## Work required
Using the records below, transcribe word for word the stretch from the line that contains "Interviewer: The target is" through the line that contains "The predicted pose", both end lines included, and nothing else.
*** Opening of The data ***
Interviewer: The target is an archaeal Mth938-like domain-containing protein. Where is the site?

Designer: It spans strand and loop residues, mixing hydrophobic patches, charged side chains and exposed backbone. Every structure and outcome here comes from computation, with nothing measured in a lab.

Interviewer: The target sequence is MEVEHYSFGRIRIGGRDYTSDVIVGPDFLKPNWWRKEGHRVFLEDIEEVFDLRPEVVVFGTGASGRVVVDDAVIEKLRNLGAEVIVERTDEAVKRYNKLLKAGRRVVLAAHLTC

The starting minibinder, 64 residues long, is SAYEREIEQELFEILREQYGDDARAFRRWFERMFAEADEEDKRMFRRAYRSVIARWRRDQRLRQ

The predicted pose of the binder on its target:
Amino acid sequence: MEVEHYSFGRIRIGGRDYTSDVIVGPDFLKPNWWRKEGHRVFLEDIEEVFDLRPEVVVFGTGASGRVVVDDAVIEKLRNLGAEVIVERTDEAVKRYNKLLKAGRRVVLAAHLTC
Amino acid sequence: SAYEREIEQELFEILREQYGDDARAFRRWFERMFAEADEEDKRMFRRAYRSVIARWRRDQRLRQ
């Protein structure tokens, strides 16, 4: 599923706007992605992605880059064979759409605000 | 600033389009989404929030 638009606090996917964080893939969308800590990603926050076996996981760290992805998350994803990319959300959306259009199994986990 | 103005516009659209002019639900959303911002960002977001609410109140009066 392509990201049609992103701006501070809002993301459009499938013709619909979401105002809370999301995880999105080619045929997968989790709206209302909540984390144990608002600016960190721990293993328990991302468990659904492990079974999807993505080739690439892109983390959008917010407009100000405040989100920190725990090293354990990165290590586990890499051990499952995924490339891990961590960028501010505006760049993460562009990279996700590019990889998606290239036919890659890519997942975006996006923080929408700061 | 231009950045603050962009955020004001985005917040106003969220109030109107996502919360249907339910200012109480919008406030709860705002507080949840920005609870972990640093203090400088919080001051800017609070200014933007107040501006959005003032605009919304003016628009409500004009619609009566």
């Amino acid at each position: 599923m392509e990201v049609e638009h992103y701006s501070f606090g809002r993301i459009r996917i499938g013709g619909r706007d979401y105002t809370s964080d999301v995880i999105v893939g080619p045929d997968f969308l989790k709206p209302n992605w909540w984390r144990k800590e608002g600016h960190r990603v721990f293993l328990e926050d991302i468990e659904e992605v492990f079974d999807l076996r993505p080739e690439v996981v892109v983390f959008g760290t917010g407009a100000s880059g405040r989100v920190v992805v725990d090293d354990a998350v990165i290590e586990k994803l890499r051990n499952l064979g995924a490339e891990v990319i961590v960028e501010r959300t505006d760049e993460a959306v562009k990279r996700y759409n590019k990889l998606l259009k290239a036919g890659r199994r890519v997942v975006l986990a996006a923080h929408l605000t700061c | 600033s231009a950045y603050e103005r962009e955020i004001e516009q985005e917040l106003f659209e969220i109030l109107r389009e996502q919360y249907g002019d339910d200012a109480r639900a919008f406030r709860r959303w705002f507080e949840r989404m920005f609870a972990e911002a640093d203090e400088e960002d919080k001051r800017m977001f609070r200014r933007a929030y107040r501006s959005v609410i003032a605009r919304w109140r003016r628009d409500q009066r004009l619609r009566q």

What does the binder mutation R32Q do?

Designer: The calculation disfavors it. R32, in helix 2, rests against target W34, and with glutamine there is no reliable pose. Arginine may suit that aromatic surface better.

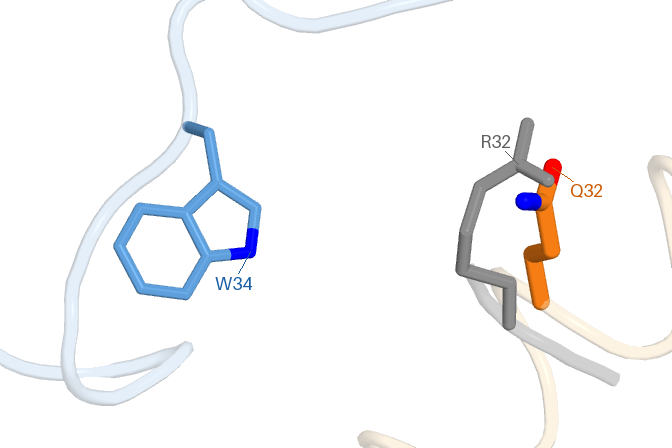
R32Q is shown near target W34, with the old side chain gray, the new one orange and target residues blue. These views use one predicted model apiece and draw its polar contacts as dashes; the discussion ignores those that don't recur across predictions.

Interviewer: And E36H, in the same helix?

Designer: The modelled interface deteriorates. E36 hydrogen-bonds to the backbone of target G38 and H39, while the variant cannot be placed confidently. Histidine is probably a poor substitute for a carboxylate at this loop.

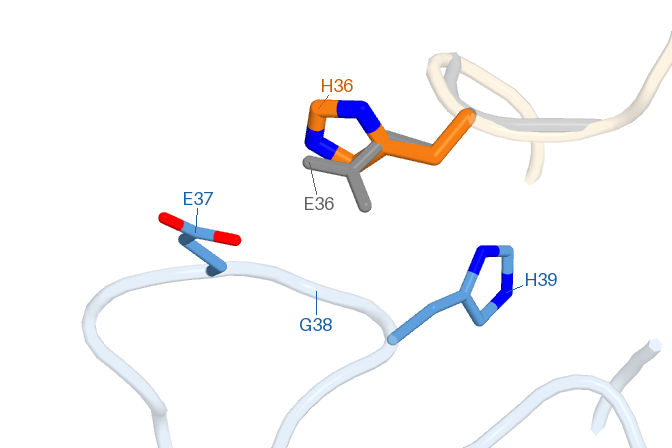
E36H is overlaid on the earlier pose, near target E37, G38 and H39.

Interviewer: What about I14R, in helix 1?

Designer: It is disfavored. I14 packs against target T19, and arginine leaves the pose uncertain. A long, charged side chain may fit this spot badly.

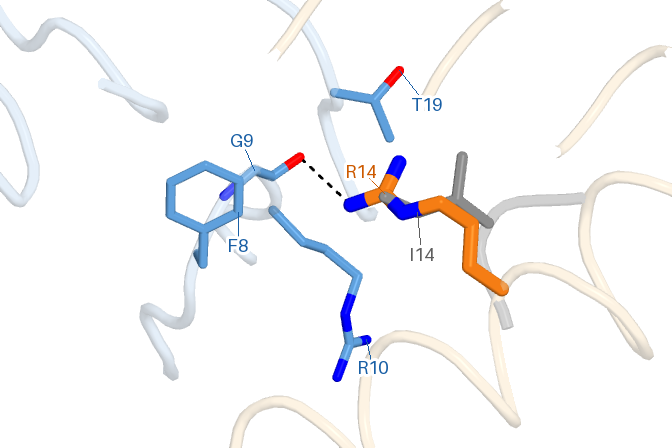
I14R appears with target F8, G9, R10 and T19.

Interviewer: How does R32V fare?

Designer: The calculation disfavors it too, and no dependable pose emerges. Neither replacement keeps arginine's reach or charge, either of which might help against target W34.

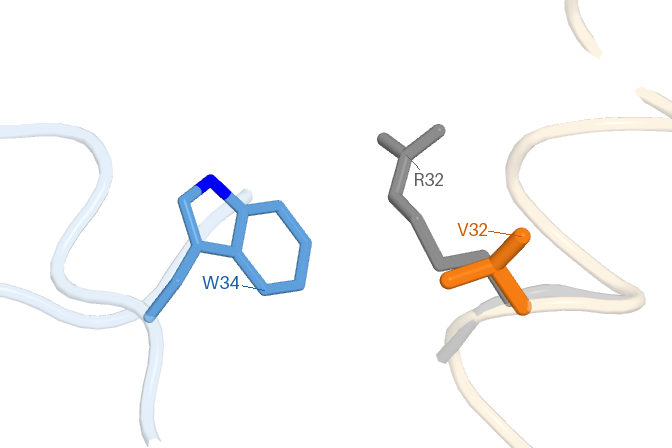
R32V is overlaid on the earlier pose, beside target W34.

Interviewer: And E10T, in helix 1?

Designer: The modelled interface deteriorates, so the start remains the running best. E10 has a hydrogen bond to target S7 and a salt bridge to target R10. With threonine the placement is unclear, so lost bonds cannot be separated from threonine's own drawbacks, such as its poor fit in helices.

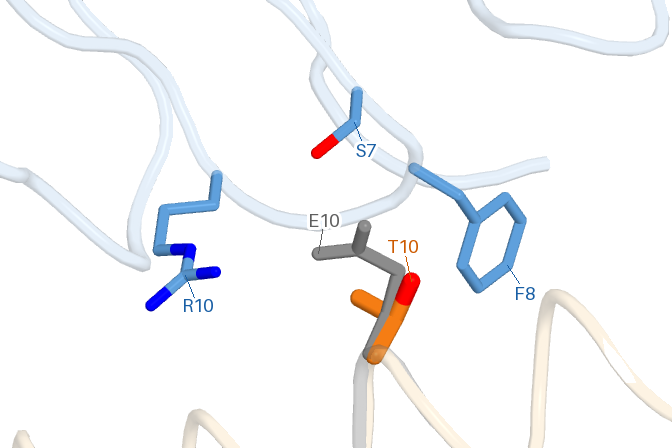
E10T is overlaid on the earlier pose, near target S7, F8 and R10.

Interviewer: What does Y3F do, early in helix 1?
*** Close of The data ***
*** Opening of The data ***
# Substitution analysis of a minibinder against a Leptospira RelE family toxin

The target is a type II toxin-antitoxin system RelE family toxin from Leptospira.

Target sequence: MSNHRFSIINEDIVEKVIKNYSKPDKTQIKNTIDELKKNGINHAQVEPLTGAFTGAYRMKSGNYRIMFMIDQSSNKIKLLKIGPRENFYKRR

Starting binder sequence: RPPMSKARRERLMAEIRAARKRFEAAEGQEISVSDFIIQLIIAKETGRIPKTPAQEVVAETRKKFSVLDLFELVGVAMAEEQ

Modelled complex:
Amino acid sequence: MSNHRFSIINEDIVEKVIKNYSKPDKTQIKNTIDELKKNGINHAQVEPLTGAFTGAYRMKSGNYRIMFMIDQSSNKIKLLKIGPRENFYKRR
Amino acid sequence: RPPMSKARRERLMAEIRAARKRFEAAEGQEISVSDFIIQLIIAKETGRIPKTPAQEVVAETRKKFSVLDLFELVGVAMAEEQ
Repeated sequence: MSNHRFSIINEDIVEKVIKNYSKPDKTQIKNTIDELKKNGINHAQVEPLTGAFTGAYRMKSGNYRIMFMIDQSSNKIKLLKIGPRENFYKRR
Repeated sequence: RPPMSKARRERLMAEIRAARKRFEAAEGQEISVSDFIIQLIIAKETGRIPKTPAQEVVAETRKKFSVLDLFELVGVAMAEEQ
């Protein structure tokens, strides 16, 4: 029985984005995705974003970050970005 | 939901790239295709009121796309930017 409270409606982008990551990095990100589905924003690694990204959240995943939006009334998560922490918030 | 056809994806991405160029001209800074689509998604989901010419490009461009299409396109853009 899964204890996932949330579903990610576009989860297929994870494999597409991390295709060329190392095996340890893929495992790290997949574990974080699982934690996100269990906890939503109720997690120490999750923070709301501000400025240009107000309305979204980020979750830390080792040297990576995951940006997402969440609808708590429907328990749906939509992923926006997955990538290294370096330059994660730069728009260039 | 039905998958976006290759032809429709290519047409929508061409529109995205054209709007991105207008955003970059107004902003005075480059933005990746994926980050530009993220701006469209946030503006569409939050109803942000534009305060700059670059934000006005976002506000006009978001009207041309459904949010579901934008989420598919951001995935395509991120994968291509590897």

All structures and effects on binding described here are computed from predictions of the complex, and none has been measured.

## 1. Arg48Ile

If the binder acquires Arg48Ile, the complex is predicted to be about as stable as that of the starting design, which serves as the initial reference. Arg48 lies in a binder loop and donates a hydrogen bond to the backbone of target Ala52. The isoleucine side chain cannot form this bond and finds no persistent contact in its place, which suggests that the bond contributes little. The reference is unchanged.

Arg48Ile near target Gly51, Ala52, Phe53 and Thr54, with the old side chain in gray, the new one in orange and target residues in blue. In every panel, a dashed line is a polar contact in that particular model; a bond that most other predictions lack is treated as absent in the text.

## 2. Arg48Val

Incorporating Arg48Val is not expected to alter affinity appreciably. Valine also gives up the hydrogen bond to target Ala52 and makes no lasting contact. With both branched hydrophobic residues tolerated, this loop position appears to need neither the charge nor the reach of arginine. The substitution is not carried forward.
*** Close of The data ***
## Problem solution
Interviewer: The target is an archaeal Mth938-like domain-containing protein. Where is the site?

Designer: It spans strand and loop residues, mixing hydrophobic patches, charged side chains and exposed backbone. Every structure and outcome here comes from computation, with nothing measured in a lab.

Interviewer: The target sequence is MEVEHYSFGRIRIGGRDYTSDVIVGPDFLKPNWWRKEGHRVFLEDIEEVFDLRPEVVVFGTGASGRVVVDDAVIEKLRNLGAEVIVERTDEAVKRYNKLLKAGRRVVLAAHLTC

The starting minibinder, 64 residues long, is SAYEREIEQELFEILREQYGDDARAFRRWFERMFAEADEEDKRMFRRAYRSVIARWRRDQRLRQ

The predicted pose of the binder on its target:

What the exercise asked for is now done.